SC mom fights to get son with special needs care from state agency under fire
Audit finds list of problems at SC Department of Disabilities and Special Needs.
COLUMBIA, S.C. (WBTV) – Seventeen-year-old Jack Hodges is a happy kid. He likes watching TV and playing games. He loves his mother.
These days he spends a lot of time at home with his mom, Beth Hodges, and an in-home caregiver.
Jack is non-verbal and has autism. He spent much of the past few years living in a group home under the supervision of the South Carolina Department of Disabilities and Special Needs.

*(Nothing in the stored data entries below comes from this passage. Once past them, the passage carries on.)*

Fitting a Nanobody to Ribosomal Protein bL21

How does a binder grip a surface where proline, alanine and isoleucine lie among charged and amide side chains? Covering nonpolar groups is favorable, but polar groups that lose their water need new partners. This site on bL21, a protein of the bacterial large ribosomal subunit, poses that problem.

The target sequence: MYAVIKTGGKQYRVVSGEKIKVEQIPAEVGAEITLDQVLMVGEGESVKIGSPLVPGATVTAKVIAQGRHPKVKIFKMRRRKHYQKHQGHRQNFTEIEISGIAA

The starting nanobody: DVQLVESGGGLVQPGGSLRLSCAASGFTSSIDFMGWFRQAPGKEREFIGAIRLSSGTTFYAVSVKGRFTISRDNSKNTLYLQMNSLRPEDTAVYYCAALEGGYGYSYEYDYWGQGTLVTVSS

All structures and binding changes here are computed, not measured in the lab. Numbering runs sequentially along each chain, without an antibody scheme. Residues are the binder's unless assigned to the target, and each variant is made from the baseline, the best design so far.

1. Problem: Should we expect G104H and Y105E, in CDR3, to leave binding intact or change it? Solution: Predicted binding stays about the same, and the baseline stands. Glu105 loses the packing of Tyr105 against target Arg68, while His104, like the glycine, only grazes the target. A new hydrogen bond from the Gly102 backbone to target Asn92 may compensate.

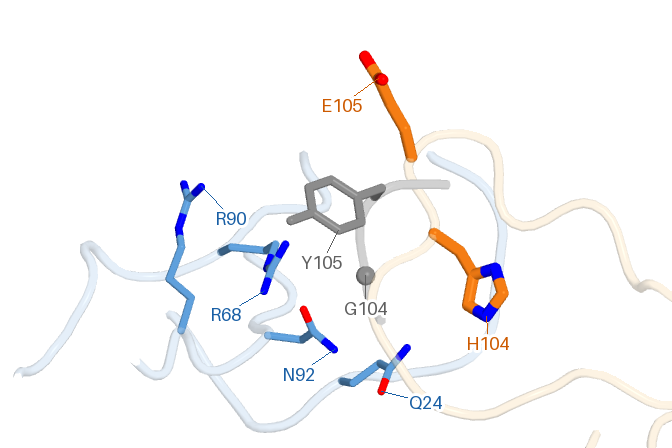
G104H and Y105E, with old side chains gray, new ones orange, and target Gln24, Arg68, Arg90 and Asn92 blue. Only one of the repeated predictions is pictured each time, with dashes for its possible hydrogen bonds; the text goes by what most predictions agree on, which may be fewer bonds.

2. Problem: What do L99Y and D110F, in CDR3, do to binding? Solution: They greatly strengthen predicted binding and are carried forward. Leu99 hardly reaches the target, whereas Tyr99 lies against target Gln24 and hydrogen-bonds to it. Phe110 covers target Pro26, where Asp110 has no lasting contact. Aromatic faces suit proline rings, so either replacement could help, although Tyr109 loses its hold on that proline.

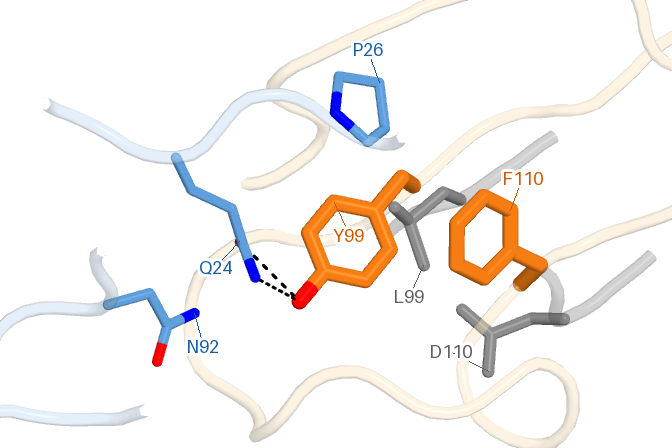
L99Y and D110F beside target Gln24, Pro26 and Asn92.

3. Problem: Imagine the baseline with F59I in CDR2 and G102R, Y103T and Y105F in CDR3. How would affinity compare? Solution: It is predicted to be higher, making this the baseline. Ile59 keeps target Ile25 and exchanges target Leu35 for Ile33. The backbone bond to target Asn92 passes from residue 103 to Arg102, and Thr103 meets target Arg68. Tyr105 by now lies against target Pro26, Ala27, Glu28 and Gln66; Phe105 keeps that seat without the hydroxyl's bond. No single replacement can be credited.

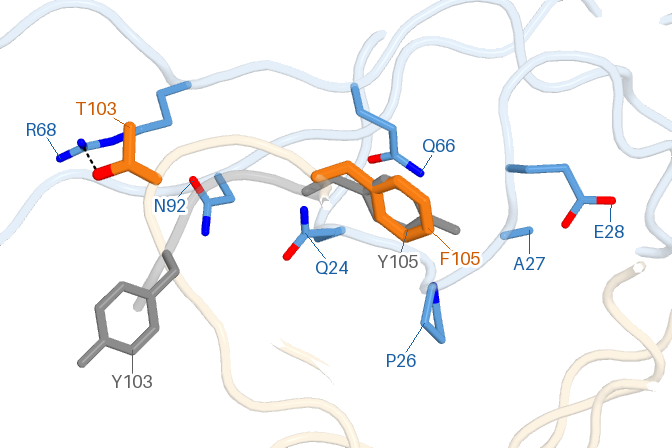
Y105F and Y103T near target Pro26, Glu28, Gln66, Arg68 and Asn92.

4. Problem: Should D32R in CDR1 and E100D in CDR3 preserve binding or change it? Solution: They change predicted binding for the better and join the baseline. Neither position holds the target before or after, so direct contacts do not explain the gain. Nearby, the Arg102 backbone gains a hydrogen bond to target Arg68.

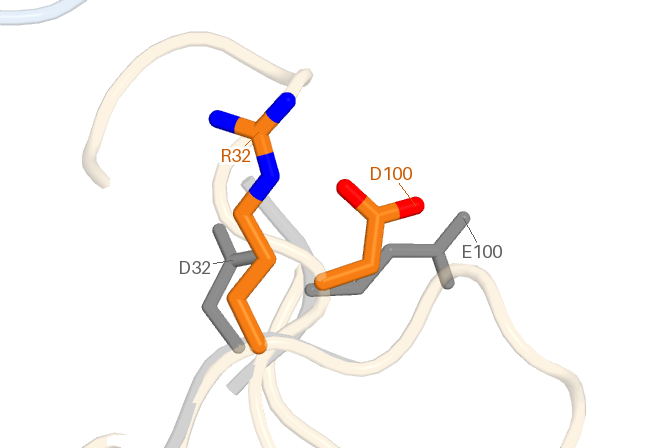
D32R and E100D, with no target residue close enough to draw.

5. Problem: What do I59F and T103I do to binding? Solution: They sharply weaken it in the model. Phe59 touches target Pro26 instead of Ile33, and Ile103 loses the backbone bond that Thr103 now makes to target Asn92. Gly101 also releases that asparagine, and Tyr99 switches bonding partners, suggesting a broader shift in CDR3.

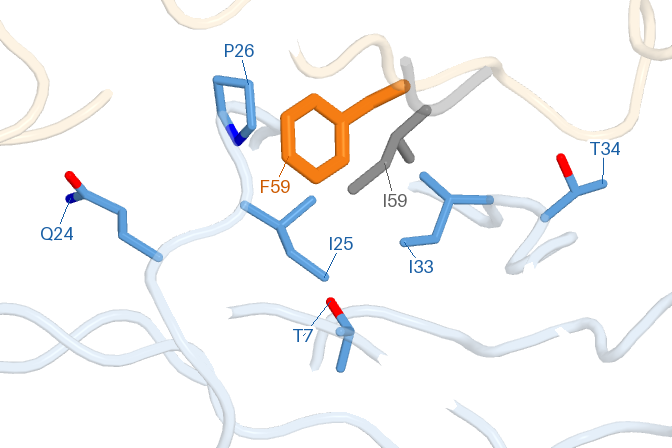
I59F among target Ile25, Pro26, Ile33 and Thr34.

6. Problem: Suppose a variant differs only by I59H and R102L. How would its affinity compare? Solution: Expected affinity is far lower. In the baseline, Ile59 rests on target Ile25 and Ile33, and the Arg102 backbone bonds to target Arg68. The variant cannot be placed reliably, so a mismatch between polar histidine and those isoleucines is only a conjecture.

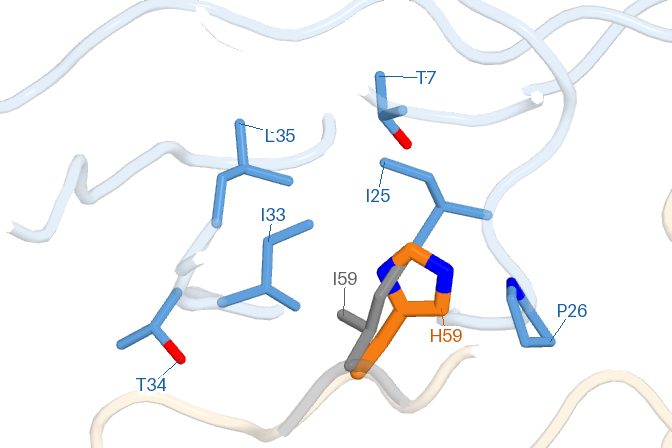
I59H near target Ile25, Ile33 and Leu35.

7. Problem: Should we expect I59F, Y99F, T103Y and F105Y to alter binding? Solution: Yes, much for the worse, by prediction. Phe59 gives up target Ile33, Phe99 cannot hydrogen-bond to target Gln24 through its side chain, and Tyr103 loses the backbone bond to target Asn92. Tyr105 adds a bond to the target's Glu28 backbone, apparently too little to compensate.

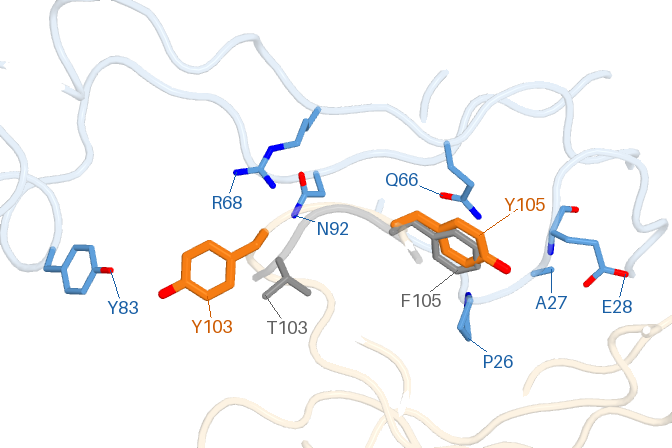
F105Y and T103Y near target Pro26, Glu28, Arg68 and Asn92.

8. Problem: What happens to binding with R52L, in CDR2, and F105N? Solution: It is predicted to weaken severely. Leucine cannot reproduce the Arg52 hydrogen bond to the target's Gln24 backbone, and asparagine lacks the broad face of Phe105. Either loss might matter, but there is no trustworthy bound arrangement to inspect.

His mother says his first years at the facility were good. But that changed a little more than a year ago, when he started suffering a string of injuries. He made repeated visits to the hospital, with a broken collarbone, an infection on his leg, a bite on his finger, among other injuries.
His last stay in the hospital stretched weeks. Doctors said he couldn’t go back to the facility because of the ongoing abuse. He couldn’t go home with his mom because Beth – a single mother – couldn’t care for her son on her own.
So he sat in a Charlotte emergency room until Beth could convince the state to give her the help she needed to care for her son.
Kimberly Tissot, president of Able South Carolina, helped Beth fight to get her son care.
“This is an issue,” Tissot said of the lack of care readily available for Jack.
“There are a lot more Jacks in the community as well,” Tissot continued. “Jack is not the only one who has experienced such difficulty with getting services.”
There are a number of agencies in South Carolina that play a role in making sure someone like Jack has the care he needs. But the primary state agency is DDSN.
The agency, which is governed by a board of appointed commissioners, is under fire.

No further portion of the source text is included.